[[ PROVIDED DATA, beginning ]]

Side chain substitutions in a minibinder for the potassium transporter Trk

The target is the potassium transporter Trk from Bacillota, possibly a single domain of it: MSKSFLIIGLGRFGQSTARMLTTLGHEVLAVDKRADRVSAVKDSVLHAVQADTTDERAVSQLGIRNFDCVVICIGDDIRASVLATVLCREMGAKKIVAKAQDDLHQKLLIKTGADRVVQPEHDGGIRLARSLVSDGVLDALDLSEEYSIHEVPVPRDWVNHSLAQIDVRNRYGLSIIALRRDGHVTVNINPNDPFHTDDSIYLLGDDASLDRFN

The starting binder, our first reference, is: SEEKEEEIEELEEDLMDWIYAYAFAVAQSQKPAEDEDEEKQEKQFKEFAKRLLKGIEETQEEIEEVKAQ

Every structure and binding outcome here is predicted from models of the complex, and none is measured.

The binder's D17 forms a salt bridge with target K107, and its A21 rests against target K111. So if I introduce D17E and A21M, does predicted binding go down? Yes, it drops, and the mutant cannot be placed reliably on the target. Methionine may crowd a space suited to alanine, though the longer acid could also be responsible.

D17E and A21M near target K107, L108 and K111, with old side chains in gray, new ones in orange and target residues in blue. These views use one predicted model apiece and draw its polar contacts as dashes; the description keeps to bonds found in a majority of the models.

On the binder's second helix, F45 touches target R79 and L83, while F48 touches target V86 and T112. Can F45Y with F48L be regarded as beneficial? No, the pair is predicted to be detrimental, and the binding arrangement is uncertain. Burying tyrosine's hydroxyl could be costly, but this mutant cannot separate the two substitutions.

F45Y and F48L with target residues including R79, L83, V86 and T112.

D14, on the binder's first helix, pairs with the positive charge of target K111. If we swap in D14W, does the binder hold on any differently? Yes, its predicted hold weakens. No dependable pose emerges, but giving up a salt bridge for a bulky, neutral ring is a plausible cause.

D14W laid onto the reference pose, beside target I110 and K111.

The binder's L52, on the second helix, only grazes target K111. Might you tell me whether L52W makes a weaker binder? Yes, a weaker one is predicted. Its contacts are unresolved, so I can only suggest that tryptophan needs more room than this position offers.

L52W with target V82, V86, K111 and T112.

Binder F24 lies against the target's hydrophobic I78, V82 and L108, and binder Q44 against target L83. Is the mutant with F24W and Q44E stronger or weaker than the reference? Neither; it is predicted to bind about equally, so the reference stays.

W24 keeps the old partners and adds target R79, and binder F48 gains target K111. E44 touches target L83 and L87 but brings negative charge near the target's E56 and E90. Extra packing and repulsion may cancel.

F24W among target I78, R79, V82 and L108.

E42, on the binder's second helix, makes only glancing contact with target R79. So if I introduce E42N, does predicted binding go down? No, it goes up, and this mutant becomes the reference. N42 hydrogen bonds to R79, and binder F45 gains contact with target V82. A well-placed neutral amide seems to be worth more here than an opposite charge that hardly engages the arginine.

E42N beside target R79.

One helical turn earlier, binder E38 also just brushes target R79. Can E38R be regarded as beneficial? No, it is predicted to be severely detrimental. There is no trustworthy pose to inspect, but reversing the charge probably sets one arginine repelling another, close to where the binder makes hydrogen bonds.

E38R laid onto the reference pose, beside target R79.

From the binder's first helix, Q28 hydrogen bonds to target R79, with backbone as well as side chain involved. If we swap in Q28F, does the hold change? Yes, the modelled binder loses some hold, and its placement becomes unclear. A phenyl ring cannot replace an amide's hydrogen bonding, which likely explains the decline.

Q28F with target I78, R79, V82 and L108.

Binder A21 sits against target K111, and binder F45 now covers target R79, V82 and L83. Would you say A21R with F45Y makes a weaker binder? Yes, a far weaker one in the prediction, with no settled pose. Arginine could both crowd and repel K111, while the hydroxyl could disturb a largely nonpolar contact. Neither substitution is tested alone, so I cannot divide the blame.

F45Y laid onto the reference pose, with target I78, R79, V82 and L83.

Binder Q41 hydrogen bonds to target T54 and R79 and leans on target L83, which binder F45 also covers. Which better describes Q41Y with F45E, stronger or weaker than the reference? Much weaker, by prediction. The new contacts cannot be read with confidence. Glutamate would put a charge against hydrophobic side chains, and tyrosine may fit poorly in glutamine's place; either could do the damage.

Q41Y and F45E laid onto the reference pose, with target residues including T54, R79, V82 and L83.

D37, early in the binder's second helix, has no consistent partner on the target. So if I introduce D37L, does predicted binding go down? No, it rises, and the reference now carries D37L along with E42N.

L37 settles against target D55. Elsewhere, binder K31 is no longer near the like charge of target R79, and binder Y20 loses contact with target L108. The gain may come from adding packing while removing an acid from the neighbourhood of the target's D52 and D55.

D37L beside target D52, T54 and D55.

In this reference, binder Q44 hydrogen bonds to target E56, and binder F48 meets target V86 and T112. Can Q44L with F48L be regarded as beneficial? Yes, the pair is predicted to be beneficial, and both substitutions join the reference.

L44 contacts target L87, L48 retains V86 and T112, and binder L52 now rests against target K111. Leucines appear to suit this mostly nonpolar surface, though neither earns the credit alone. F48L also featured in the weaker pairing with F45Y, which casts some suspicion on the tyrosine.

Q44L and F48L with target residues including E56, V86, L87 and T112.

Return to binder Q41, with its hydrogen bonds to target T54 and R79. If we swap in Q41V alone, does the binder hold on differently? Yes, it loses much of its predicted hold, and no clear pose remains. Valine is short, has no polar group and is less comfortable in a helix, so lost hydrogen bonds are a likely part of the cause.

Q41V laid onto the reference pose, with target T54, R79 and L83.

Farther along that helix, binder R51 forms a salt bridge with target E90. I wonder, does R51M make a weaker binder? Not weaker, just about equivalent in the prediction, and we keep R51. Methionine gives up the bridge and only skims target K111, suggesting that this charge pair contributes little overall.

[[ PROVIDED DATA, end ]]

== PROMPT ==
Among the records above, only the lines between the line holding "Binder A21 sits" and the line holding "F45Y laid onto", inclusive, are to be output, exactly as written.

== OUTPUT OF THE TASK ==
Binder A21 sits against target K111, and binder F45 now covers target R79, V82 and L83. Would you say A21R with F45Y makes a weaker binder? Yes, a far weaker one in the prediction, with no settled pose. Arginine could both crowd and repel K111, while the hydroxyl could disturb a largely nonpolar contact. Neither substitution is tested alone, so I cannot divide the blame.

F45Y laid onto the reference pose, with target I78, R79, V82 and L83.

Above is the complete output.